Top of Input data

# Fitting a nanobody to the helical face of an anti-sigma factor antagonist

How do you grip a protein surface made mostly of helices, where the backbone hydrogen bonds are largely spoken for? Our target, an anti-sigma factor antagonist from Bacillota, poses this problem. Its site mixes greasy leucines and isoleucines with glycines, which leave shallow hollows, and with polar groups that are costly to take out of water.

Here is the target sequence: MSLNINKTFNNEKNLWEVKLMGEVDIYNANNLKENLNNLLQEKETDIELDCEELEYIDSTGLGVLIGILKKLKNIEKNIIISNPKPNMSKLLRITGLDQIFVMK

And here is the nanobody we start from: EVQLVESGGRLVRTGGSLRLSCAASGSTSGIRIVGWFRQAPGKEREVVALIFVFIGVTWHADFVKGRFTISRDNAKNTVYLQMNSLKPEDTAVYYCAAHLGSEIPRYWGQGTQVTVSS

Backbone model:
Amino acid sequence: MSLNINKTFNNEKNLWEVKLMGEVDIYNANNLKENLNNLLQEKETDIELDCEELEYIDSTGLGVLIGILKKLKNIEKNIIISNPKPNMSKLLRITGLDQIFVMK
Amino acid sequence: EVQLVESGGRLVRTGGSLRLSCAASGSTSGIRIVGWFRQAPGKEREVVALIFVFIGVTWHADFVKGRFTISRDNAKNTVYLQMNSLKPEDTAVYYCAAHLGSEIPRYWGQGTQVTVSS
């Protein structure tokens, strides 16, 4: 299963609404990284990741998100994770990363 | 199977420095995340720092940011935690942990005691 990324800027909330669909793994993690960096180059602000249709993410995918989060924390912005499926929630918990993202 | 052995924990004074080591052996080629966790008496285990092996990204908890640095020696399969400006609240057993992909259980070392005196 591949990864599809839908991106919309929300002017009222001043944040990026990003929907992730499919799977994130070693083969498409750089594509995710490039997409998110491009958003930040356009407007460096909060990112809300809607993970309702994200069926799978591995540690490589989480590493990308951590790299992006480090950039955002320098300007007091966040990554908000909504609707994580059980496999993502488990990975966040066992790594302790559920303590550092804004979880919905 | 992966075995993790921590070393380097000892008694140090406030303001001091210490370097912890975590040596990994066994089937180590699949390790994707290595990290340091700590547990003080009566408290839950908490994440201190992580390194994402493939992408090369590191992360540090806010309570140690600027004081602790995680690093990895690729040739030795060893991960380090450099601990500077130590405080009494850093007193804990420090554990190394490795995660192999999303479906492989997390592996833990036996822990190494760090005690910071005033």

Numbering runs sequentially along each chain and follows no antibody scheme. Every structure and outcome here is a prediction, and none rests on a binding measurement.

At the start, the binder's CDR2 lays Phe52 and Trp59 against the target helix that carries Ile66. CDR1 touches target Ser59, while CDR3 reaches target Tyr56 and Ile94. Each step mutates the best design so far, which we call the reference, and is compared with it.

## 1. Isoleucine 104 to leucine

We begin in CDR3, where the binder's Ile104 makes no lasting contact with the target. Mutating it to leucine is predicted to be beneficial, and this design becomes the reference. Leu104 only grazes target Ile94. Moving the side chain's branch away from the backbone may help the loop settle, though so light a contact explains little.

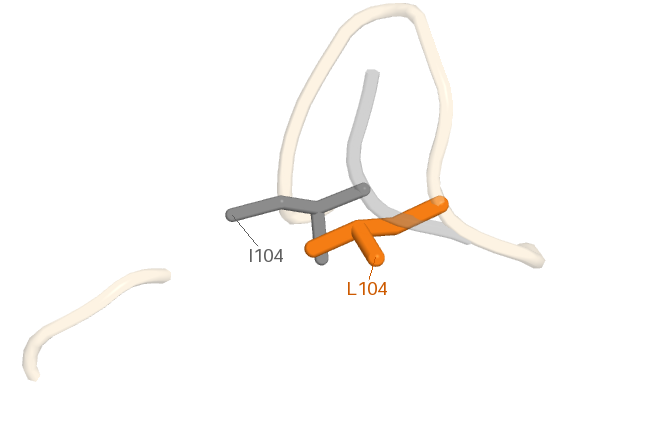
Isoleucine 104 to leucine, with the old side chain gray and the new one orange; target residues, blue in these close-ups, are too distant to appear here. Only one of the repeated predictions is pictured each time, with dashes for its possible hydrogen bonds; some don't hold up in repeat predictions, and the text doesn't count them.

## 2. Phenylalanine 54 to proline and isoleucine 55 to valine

Bottom of Input data

- [What you will do]: The lines you need are those containing "this"; find them in the records and copy them.

- [Expected answer]:
How do you grip a protein surface made mostly of helices, where the backbone hydrogen bonds are largely spoken for? Our target, an anti-sigma factor antagonist from Bacillota, poses this problem. Its site mixes greasy leucines and isoleucines with glycines, which leave shallow hollows, and with polar groups that are costly to take out of water.
We begin in CDR3, where the binder's Ile104 makes no lasting contact with the target. Mutating it to leucine is predicted to be beneficial, and this design becomes the reference. Leu104 only grazes target Ile94. Moving the side chain's branch away from the backbone may help the loop settle, though so light a contact explains little.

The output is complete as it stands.